What the task requires => Gather each line containing the string "this" from these entries.

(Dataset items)
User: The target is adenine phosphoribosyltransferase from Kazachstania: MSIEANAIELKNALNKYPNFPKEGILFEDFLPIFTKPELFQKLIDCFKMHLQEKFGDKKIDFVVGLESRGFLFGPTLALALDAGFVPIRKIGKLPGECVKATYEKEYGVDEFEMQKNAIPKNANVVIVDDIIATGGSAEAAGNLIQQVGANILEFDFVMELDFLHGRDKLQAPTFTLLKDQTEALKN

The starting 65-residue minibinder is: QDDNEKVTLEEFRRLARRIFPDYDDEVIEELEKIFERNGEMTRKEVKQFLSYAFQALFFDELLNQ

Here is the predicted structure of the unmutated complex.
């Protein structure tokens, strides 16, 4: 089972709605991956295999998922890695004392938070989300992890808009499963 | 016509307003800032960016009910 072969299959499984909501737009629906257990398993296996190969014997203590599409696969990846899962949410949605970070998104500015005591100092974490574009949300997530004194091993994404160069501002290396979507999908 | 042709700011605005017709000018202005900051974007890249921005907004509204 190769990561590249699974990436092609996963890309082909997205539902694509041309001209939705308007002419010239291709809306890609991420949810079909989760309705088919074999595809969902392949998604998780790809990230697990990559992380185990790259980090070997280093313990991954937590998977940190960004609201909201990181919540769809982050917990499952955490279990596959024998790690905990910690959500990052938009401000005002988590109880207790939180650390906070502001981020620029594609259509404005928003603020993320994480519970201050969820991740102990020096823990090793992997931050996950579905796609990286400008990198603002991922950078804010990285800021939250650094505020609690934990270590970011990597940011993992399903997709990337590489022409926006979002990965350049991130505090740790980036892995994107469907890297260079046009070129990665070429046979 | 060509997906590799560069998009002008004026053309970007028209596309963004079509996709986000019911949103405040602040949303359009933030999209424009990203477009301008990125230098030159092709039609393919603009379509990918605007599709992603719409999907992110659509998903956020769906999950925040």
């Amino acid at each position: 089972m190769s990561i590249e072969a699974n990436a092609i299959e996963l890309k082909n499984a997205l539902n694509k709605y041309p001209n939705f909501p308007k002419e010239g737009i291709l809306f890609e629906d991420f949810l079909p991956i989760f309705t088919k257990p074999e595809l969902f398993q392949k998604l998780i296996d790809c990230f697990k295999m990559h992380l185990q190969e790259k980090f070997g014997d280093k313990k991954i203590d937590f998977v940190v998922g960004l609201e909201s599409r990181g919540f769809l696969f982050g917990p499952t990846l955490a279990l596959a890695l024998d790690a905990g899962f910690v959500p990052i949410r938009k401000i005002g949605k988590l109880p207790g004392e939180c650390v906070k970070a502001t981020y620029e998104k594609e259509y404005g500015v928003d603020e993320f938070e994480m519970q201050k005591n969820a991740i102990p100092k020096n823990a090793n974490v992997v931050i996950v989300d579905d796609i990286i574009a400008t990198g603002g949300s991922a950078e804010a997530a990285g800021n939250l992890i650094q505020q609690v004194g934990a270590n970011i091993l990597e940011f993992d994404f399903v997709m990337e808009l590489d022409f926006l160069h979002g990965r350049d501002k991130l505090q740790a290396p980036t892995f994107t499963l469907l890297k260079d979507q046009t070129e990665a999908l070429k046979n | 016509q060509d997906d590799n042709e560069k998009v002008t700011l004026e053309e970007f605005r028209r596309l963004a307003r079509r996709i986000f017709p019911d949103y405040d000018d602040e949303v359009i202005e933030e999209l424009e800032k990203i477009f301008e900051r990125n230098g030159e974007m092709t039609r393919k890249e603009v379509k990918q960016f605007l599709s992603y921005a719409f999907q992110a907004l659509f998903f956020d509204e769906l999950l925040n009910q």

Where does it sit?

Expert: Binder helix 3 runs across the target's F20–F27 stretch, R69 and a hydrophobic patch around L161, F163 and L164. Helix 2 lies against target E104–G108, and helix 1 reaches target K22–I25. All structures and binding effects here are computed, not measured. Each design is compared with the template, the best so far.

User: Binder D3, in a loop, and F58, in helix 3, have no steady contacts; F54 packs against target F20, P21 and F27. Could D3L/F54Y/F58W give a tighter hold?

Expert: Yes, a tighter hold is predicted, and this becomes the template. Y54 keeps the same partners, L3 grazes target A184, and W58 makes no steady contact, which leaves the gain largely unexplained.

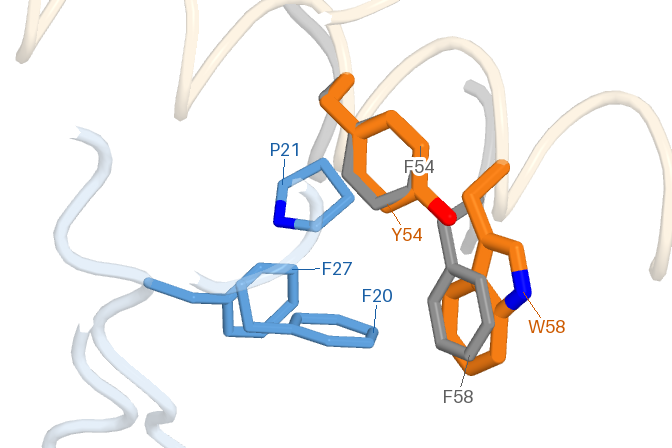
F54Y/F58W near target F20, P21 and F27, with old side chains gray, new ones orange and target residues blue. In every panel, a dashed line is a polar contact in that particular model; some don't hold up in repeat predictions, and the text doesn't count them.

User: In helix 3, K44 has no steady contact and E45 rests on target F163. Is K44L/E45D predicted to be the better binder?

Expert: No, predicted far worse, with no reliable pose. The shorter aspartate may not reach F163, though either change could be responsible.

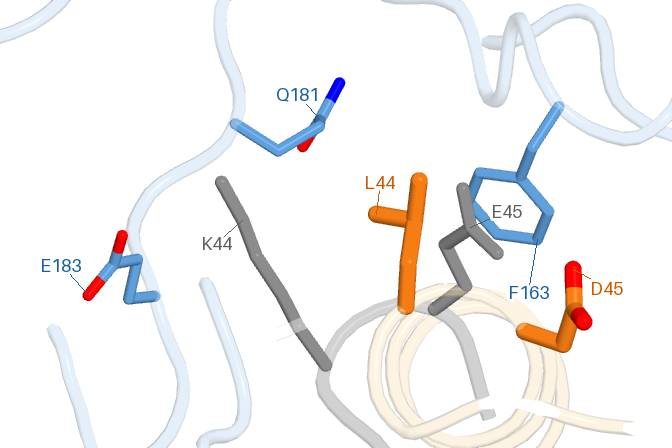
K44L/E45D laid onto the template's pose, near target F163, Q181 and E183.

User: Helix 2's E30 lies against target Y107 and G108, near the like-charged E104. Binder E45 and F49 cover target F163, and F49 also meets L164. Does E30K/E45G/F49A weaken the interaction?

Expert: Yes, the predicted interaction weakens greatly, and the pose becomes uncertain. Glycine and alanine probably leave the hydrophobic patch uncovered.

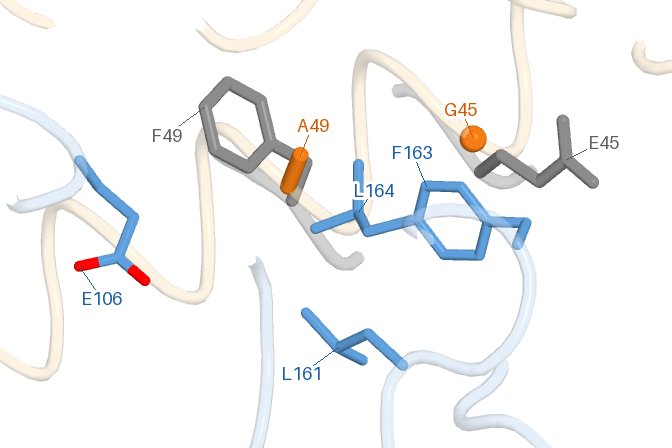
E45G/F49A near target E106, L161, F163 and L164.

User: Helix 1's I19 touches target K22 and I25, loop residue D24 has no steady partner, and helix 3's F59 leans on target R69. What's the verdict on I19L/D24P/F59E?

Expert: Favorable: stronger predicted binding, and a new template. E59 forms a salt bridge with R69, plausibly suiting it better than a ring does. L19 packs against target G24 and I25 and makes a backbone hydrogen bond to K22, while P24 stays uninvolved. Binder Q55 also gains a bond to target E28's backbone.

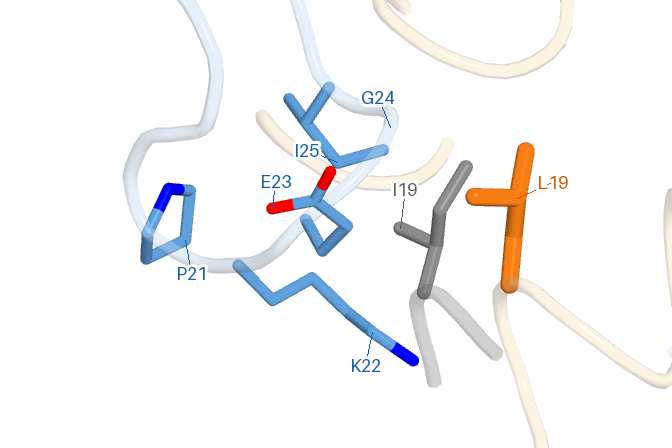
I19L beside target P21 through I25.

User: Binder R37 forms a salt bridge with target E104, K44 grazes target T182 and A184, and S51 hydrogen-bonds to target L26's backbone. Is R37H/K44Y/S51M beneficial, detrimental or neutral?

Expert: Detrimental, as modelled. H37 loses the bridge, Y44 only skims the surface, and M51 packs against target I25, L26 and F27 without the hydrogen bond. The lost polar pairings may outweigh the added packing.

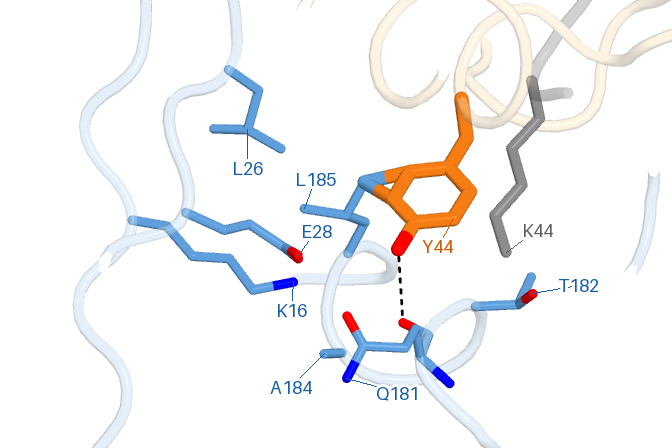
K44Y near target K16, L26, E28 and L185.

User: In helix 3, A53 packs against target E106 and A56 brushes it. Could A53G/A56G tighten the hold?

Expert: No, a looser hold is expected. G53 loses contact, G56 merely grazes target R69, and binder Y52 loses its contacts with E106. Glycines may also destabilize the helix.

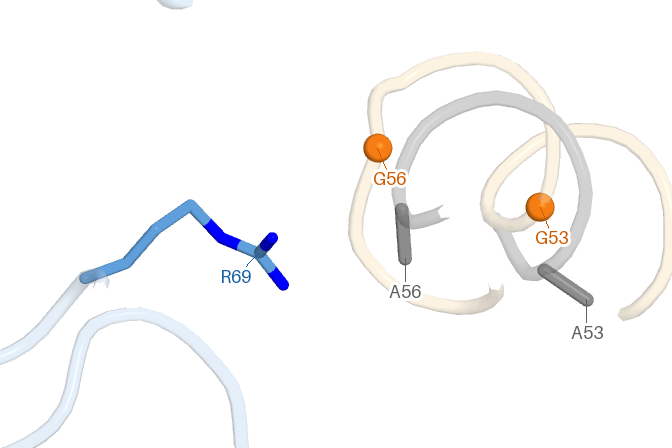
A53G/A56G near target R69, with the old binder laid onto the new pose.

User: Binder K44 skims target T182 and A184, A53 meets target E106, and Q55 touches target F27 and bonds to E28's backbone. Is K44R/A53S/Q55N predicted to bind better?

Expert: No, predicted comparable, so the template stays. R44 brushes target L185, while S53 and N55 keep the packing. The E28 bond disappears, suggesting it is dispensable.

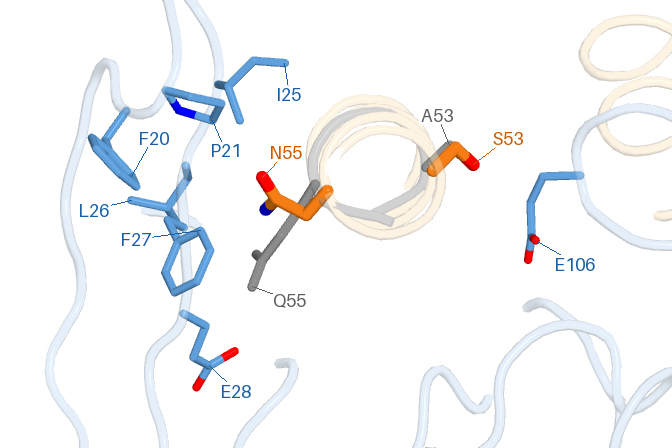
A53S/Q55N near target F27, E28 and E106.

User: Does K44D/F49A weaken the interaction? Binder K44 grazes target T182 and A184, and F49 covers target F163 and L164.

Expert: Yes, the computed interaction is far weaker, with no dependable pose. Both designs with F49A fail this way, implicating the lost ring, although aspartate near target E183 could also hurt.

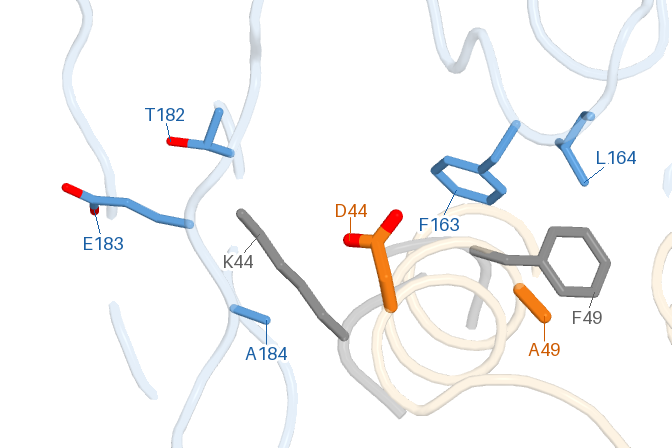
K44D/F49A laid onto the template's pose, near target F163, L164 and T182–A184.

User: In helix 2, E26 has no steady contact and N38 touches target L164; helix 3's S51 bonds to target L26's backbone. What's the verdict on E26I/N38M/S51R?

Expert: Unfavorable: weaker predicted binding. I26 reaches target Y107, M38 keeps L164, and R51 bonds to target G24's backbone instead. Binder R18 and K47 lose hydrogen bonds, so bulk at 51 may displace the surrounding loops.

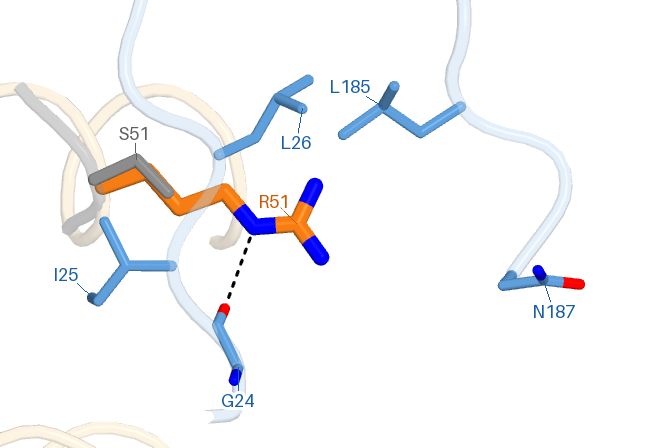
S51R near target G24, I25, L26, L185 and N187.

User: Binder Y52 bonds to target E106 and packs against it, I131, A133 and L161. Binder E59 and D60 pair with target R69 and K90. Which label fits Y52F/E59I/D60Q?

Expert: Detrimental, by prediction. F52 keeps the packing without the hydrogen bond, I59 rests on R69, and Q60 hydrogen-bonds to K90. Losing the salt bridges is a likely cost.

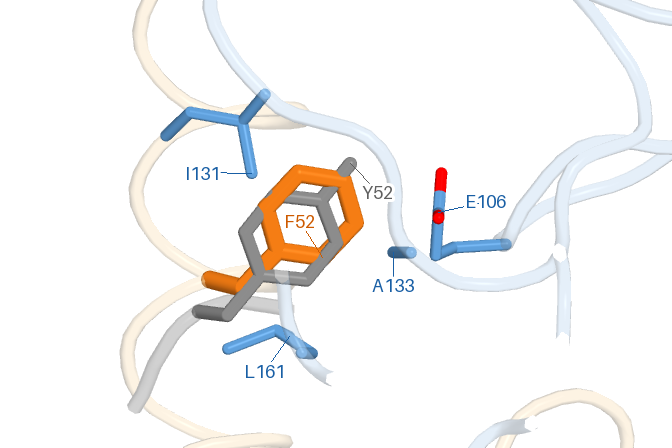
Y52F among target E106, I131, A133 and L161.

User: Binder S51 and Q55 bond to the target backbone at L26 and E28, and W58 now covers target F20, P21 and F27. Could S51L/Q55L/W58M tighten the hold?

Expected answer =>
Expert: Yes, a tighter hold is predicted, and this becomes the template. Y54 keeps the same partners, L3 grazes target A184, and W58 makes no steady contact, which leaves the gain largely unexplained.
Expert: Yes, the computed interaction is far weaker, with no dependable pose. Both designs with F49A fail this way, implicating the lost ring, although aspartate near target E183 could also hurt.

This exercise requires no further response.